(Exercise details): Return, exactly, the line that contains "V to Y at position 34, laid" together with all lines after it to the end of the entries, and no further lines.

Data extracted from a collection
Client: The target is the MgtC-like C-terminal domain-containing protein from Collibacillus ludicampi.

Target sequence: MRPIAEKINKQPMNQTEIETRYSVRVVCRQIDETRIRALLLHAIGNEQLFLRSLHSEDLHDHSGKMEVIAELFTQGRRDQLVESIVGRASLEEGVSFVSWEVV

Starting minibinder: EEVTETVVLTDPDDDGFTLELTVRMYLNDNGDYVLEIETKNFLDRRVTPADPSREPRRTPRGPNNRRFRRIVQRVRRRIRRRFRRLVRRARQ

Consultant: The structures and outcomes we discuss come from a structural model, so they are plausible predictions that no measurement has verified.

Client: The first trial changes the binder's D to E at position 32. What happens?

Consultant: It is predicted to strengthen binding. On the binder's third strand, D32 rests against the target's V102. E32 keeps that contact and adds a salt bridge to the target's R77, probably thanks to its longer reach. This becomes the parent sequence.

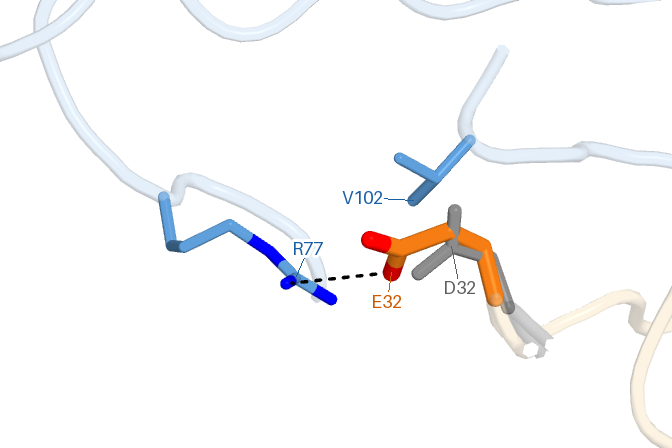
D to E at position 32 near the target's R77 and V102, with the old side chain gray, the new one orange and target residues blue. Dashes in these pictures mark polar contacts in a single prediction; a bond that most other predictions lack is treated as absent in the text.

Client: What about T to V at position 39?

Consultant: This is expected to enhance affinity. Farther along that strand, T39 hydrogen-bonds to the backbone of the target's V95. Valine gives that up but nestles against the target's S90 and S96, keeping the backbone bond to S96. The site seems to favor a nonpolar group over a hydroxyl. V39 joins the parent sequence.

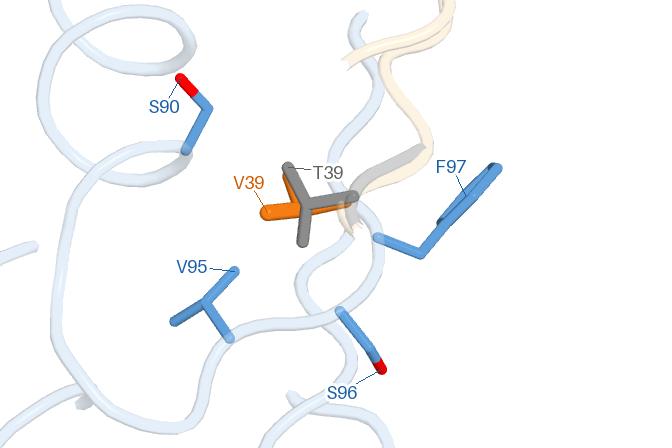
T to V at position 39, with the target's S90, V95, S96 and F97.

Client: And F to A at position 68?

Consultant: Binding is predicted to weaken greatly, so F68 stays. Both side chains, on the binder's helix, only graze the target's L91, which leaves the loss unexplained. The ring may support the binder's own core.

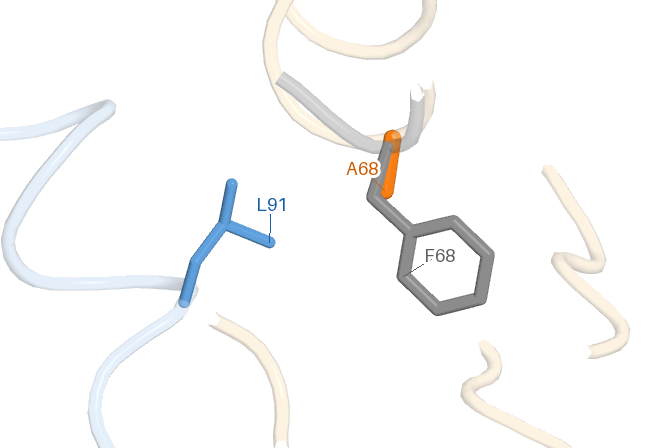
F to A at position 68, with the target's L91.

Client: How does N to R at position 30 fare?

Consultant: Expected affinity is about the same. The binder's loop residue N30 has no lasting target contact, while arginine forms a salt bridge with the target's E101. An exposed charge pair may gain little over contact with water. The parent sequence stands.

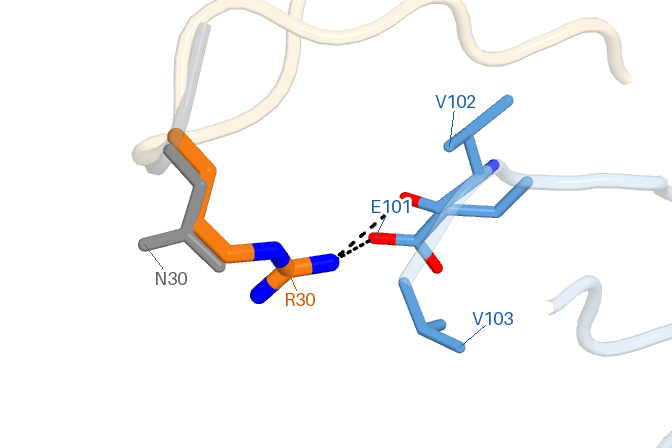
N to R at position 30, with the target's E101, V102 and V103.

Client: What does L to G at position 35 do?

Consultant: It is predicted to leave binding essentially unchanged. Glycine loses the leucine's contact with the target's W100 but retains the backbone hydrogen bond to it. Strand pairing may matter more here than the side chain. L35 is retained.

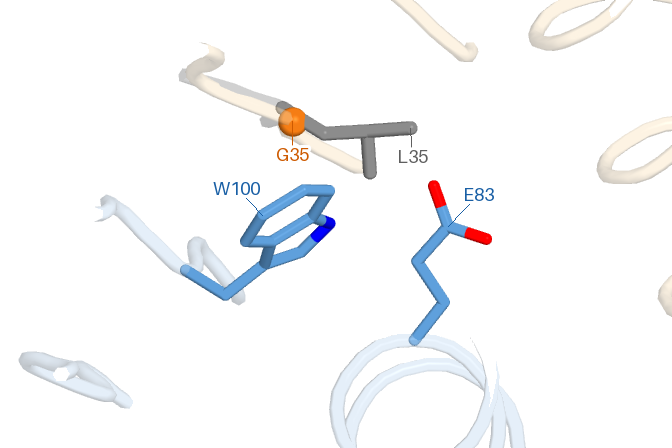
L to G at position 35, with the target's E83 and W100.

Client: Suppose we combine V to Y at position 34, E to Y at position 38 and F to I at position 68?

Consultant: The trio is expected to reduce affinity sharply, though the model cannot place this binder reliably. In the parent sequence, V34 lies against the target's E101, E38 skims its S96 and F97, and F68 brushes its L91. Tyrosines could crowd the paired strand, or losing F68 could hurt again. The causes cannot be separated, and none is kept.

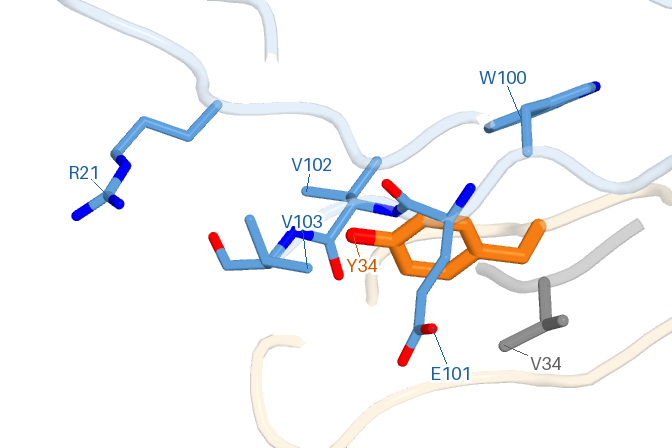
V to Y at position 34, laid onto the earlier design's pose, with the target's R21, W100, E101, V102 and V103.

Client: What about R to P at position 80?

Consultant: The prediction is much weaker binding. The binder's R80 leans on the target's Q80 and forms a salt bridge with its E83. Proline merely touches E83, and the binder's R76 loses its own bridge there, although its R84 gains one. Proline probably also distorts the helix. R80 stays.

(Solution to this task):
V to Y at position 34, laid onto the earlier design's pose, with the target's R21, W100, E101, V102 and V103.

Client: What about R to P at position 80?

Consultant: The prediction is much weaker binding. The binder's R80 leans on the target's Q80 and forms a salt bridge with its E83. Proline merely touches E83, and the binder's R76 loses its own bridge there, although its R84 gains one. Proline probably also distorts the helix. R80 stays.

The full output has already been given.